梁忱连忙喊住:“别介啊施老师,你要挂我就再打。我就想听听你的声音,这断时间怕是听不怎么到了。”
“……”
施以行偏着头,酝酿着要怎么拒绝才显得自己通情达理不那么胡搅蛮缠,想了半天也没组织起合适的措辞。
“那你自个儿唠吧,我睡了,别太大声。”
得到允许后,梁忱高兴成了个两三岁的小傻子。抱着手机不撒手,和施以行有得没地聊着,连洗澡都不放过。
他开着外放,一溜烟窜进二楼浴室里,还好家里够大,不至于吵到睡梦中的母上大人们。
虽说是让他自个儿独自玩,可施以行还总是忍不住地给他搭一两句话。
梁忱压低了嗓子的声音和平时不太一样,低沉且富有磁性,带着刚脱离稚嫩青年的半吊子成熟,传到耳朵了,总有种在给耳朵挠痒一样的酥麻感。
有那么几声轻笑,挠得他莫名心痒。
“……施老师,我要洗澡啦,你等会儿,洗完澡我再跟你唠我这儿有多冷……乖乖的,别那么快睡着,等我哦。”
施以行迷迷糊糊地回了句:“……嗯,你去吧……”
说是叫他别睡,这说话的声音怎么听怎么像哄婴儿睡觉一样,刚好现在的施以行还就吃这一套,听着舒缓的腔调,陷入“哗啦”沐浴声里,他想象着梁忱赤裸的身体在一片氤氲缭绕中扭动,步入了梦乡……

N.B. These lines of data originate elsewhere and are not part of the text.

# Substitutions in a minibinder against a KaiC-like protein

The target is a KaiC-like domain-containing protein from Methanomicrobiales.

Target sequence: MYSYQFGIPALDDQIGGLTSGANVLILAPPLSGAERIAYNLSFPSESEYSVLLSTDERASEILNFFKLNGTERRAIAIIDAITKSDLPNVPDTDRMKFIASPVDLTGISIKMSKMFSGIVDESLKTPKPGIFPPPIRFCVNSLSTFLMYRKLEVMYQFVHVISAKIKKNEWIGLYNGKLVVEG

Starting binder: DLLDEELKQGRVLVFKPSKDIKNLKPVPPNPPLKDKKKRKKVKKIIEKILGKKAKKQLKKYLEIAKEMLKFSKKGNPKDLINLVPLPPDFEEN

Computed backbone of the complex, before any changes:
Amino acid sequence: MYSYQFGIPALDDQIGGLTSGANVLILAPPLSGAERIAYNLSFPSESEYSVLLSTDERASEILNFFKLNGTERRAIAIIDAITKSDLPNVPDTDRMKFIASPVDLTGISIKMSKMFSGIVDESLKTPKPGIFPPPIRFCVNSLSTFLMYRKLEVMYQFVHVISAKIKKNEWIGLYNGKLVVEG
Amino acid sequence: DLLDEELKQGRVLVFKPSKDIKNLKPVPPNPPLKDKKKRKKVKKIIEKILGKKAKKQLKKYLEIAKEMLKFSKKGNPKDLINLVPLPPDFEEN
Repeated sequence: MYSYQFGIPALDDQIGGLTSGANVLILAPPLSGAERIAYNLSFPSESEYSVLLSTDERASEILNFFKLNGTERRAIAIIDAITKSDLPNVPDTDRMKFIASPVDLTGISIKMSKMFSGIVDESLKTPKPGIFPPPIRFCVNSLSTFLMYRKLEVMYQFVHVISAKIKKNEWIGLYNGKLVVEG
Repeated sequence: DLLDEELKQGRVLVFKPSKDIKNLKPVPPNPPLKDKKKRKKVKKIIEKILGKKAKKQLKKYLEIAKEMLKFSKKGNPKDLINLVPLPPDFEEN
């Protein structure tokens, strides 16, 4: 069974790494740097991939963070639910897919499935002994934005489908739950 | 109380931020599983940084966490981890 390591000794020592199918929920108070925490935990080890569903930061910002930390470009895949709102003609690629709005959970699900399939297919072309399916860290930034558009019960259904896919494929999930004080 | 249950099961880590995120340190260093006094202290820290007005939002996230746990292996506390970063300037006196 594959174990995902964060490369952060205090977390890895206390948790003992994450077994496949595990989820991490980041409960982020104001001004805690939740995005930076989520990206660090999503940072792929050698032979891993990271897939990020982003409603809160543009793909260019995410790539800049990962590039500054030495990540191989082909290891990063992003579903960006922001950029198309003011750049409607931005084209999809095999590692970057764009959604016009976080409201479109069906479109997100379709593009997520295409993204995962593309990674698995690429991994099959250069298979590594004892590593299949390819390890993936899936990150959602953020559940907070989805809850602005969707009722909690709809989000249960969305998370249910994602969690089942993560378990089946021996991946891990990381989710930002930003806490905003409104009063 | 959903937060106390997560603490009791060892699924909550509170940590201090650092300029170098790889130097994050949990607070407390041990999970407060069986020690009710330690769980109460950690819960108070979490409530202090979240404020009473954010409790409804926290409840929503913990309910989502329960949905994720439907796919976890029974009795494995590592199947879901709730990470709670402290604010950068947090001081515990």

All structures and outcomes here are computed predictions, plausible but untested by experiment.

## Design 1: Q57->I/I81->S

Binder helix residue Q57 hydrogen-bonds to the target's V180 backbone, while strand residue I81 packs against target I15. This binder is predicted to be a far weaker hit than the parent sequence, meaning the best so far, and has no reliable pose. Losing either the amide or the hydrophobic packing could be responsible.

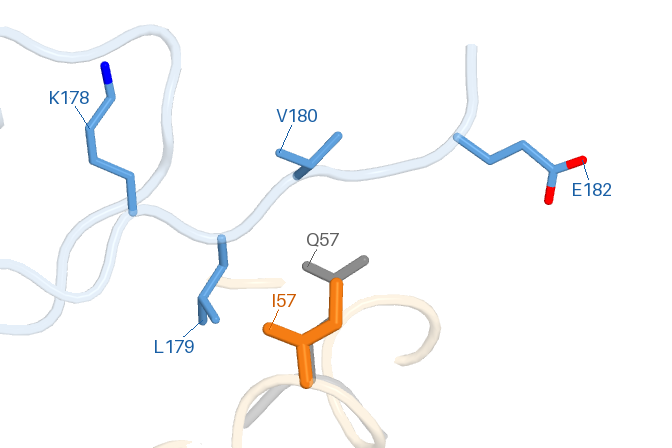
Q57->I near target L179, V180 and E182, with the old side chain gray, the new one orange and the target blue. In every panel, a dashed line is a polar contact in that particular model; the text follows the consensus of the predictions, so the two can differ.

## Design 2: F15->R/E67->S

第二天八点多,少见的阳光撒进屋内,毫无暖意的冬阳在灰白色被套上跳动。
施以行醒来时很是不情愿,怪的感觉让他浑身不自在。戴了一晚上的耳机让他的耳朵涨得发疼,网络对面那头,是均匀的呼吸声,一看梁忱也是戴了一晚上耳机,说不定还是听着他的呼噜睡着的。
当然,这不是重点!
重点是……施以行将手朝下身一摸,果不其然,下面潮湿一片,手上沾起未干的滑润液体,内裤中央位置是一块沾湿的深色印记,那是昨晚梦中圣战的余晖。
“卧槽……”
昨晚梦境里发生了什么,施以行现在已经记不太清,只是觉得下身的黏滑感难受得狠。
施以琪这会儿估计还在睡觉,九点的上班时间,她大概得八点半才能醒。大冬天里任谁都不想脱离温暖的大床,在床上躺着玩会儿手机也是件幸福的事儿啊。
像施以行这种的,都快奔三的人了还要为这种羞耻的事,特地偷摸起床的,实在是难以启齿了。他站在洗手池旁,一脸冷静对搓着手上的裤衩子,不知道的人还以为是在干件什么严谨的事儿。